* _Goal of the exercise_:
Leave the images out and repeat the data exactly as given.

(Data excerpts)
Content starts

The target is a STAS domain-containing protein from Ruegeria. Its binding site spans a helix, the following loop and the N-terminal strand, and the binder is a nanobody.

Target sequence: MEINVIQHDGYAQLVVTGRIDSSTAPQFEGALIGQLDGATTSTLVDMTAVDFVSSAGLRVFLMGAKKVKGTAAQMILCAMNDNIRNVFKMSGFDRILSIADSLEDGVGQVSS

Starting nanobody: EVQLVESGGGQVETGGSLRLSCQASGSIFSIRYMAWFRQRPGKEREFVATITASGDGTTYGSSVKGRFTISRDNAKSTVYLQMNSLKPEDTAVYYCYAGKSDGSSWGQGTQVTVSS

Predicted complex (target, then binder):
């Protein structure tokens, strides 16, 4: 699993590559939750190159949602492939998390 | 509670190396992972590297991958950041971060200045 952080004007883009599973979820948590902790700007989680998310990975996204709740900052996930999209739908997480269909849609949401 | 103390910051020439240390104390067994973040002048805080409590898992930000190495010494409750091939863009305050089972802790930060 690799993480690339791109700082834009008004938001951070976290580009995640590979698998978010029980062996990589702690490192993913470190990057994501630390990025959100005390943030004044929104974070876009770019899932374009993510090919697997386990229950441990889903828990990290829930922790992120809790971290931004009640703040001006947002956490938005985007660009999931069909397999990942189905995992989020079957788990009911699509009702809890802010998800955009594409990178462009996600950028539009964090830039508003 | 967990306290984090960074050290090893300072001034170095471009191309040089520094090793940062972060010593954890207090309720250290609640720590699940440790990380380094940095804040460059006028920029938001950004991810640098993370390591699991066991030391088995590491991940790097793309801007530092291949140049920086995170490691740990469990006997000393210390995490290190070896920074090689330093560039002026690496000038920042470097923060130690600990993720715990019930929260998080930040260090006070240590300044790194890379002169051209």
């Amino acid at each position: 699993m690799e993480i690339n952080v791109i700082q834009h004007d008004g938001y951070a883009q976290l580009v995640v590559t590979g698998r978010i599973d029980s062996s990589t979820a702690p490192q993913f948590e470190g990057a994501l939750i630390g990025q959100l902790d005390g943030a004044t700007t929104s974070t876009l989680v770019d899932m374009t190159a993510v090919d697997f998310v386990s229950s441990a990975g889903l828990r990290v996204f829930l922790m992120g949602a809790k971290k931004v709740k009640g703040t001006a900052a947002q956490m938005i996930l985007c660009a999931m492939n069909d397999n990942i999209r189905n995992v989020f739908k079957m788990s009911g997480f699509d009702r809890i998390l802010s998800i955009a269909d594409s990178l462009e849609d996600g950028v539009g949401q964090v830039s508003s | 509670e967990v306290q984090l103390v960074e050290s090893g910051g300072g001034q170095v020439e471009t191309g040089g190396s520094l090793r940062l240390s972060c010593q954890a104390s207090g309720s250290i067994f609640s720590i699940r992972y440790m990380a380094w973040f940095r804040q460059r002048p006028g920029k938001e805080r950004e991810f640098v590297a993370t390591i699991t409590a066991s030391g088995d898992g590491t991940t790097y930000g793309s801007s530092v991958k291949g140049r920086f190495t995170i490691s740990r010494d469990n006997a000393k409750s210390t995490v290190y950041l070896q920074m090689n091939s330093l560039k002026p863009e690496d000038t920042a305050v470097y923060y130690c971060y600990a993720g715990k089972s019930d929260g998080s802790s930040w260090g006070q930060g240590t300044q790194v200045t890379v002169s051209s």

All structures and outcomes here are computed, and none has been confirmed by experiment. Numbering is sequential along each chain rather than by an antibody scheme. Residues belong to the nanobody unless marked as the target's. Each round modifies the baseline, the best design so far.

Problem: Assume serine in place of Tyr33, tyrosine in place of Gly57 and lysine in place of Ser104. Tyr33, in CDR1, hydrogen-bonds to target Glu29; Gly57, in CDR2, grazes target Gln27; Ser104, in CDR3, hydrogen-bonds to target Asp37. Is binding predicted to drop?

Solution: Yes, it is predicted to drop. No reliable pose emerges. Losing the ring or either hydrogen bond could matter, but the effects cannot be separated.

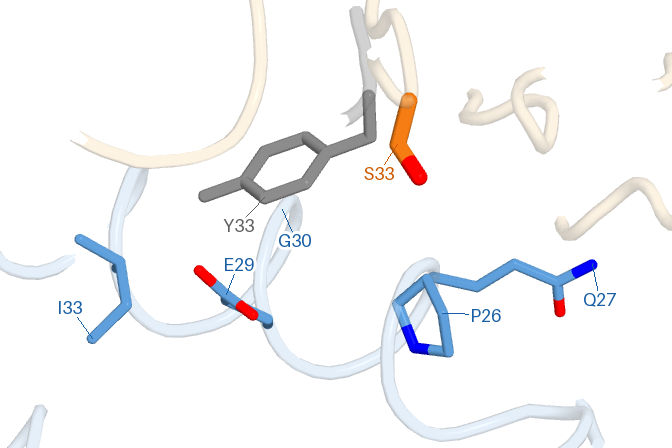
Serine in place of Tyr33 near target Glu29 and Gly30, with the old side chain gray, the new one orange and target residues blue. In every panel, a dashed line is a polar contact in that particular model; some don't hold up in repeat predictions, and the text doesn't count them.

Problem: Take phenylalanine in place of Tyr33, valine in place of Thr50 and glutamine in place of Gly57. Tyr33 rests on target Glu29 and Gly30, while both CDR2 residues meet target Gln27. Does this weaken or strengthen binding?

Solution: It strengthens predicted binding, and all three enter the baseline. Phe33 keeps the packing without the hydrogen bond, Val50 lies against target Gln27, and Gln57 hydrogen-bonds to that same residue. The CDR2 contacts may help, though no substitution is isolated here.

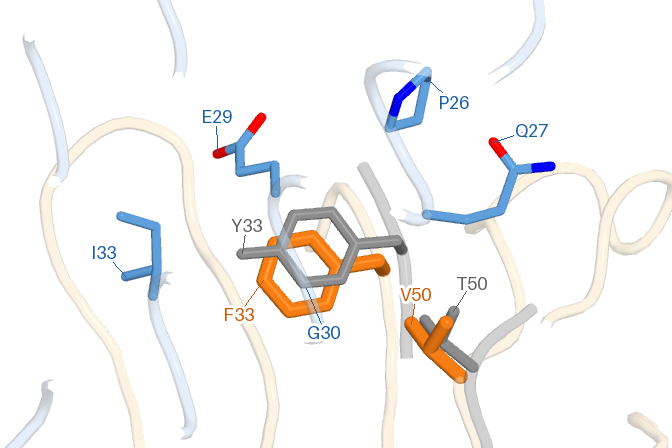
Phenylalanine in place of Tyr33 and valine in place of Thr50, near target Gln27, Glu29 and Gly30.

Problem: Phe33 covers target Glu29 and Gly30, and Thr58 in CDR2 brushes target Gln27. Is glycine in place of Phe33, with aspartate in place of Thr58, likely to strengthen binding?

Content ends

* _Written solution_:
The target is a STAS domain-containing protein from Ruegeria. Its binding site spans a helix, the following loop and the N-terminal strand, and the binder is a nanobody.

Target sequence: MEINVIQHDGYAQLVVTGRIDSSTAPQFEGALIGQLDGATTSTLVDMTAVDFVSSAGLRVFLMGAKKVKGTAAQMILCAMNDNIRNVFKMSGFDRILSIADSLEDGVGQVSS

Starting nanobody: EVQLVESGGGQVETGGSLRLSCQASGSIFSIRYMAWFRQRPGKEREFVATITASGDGTTYGSSVKGRFTISRDNAKSTVYLQMNSLKPEDTAVYYCYAGKSDGSSWGQGTQVTVSS

Predicted complex (target, then binder):
């Protein structure tokens, strides 16, 4: 699993590559939750190159949602492939998390 | 509670190396992972590297991958950041971060200045 952080004007883009599973979820948590902790700007989680998310990975996204709740900052996930999209739908997480269909849609949401 | 103390910051020439240390104390067994973040002048805080409590898992930000190495010494409750091939863009305050089972802790930060 690799993480690339791109700082834009008004938001951070976290580009995640590979698998978010029980062996990589702690490192993913470190990057994501630390990025959100005390943030004044929104974070876009770019899932374009993510090919697997386990229950441990889903828990990290829930922790992120809790971290931004009640703040001006947002956490938005985007660009999931069909397999990942189905995992989020079957788990009911699509009702809890802010998800955009594409990178462009996600950028539009964090830039508003 | 967990306290984090960074050290090893300072001034170095471009191309040089520094090793940062972060010593954890207090309720250290609640720590699940440790990380380094940095804040460059006028920029938001950004991810640098993370390591699991066991030391088995590491991940790097793309801007530092291949140049920086995170490691740990469990006997000393210390995490290190070896920074090689330093560039002026690496000038920042470097923060130690600990993720715990019930929260998080930040260090006070240590300044790194890379002169051209």
């Amino acid at each position: 699993m690799e993480i690339n952080v791109i700082q834009h004007d008004g938001y951070a883009q976290l580009v995640v590559t590979g698998r978010i599973d029980s062996s990589t979820a702690p490192q993913f948590e470190g990057a994501l939750i630390g990025q959100l902790d005390g943030a004044t700007t929104s974070t876009l989680v770019d899932m374009t190159a993510v090919d697997f998310v386990s229950s441990a990975g889903l828990r990290v996204f829930l922790m992120g949602a809790k971290k931004v709740k009640g703040t001006a900052a947002q956490m938005i996930l985007c660009a999931m492939n069909d397999n990942i999209r189905n995992v989020f739908k079957m788990s009911g997480f699509d009702r809890i998390l802010s998800i955009a269909d594409s990178l462009e849609d996600g950028v539009g949401q964090v830039s508003s | 509670e967990v306290q984090l103390v960074e050290s090893g910051g300072g001034q170095v020439e471009t191309g040089g190396s520094l090793r940062l240390s972060c010593q954890a104390s207090g309720s250290i067994f609640s720590i699940r992972y440790m990380a380094w973040f940095r804040q460059r002048p006028g920029k938001e805080r950004e991810f640098v590297a993370t390591i699991t409590a066991s030391g088995d898992g590491t991940t790097y930000g793309s801007s530092v991958k291949g140049r920086f190495t995170i490691s740990r010494d469990n006997a000393k409750s210390t995490v290190y950041l070896q920074m090689n091939s330093l560039k002026p863009e690496d000038t920042a305050v470097y923060y130690c971060y600990a993720g715990k089972s019930d929260g998080s802790s930040w260090g006070q930060g240590t300044q790194v200045t890379v002169s051209s």

All structures and outcomes here are computed, and none has been confirmed by experiment. Numbering is sequential along each chain rather than by an antibody scheme. Residues belong to the nanobody unless marked as the target's. Each round modifies the baseline, the best design so far.

Problem: Assume serine in place of Tyr33, tyrosine in place of Gly57 and lysine in place of Ser104. Tyr33, in CDR1, hydrogen-bonds to target Glu29; Gly57, in CDR2, grazes target Gln27; Ser104, in CDR3, hydrogen-bonds to target Asp37. Is binding predicted to drop?

Solution: Yes, it is predicted to drop. No reliable pose emerges. Losing the ring or either hydrogen bond could matter, but the effects cannot be separated.

Serine in place of Tyr33 near target Glu29 and Gly30, with the old side chain gray, the new one orange and target residues blue. In every panel, a dashed line is a polar contact in that particular model; some don't hold up in repeat predictions, and the text doesn't count them.

Problem: Take phenylalanine in place of Tyr33, valine in place of Thr50 and glutamine in place of Gly57. Tyr33 rests on target Glu29 and Gly30, while both CDR2 residues meet target Gln27. Does this weaken or strengthen binding?

Solution: It strengthens predicted binding, and all three enter the baseline. Phe33 keeps the packing without the hydrogen bond, Val50 lies against target Gln27, and Gln57 hydrogen-bonds to that same residue. The CDR2 contacts may help, though no substitution is isolated here.

Phenylalanine in place of Tyr33 and valine in place of Thr50, near target Gln27, Glu29 and Gly30.

Problem: Phe33 covers target Glu29 and Gly30, and Thr58 in CDR2 brushes target Gln27. Is glycine in place of Phe33, with aspartate in place of Thr58, likely to strengthen binding?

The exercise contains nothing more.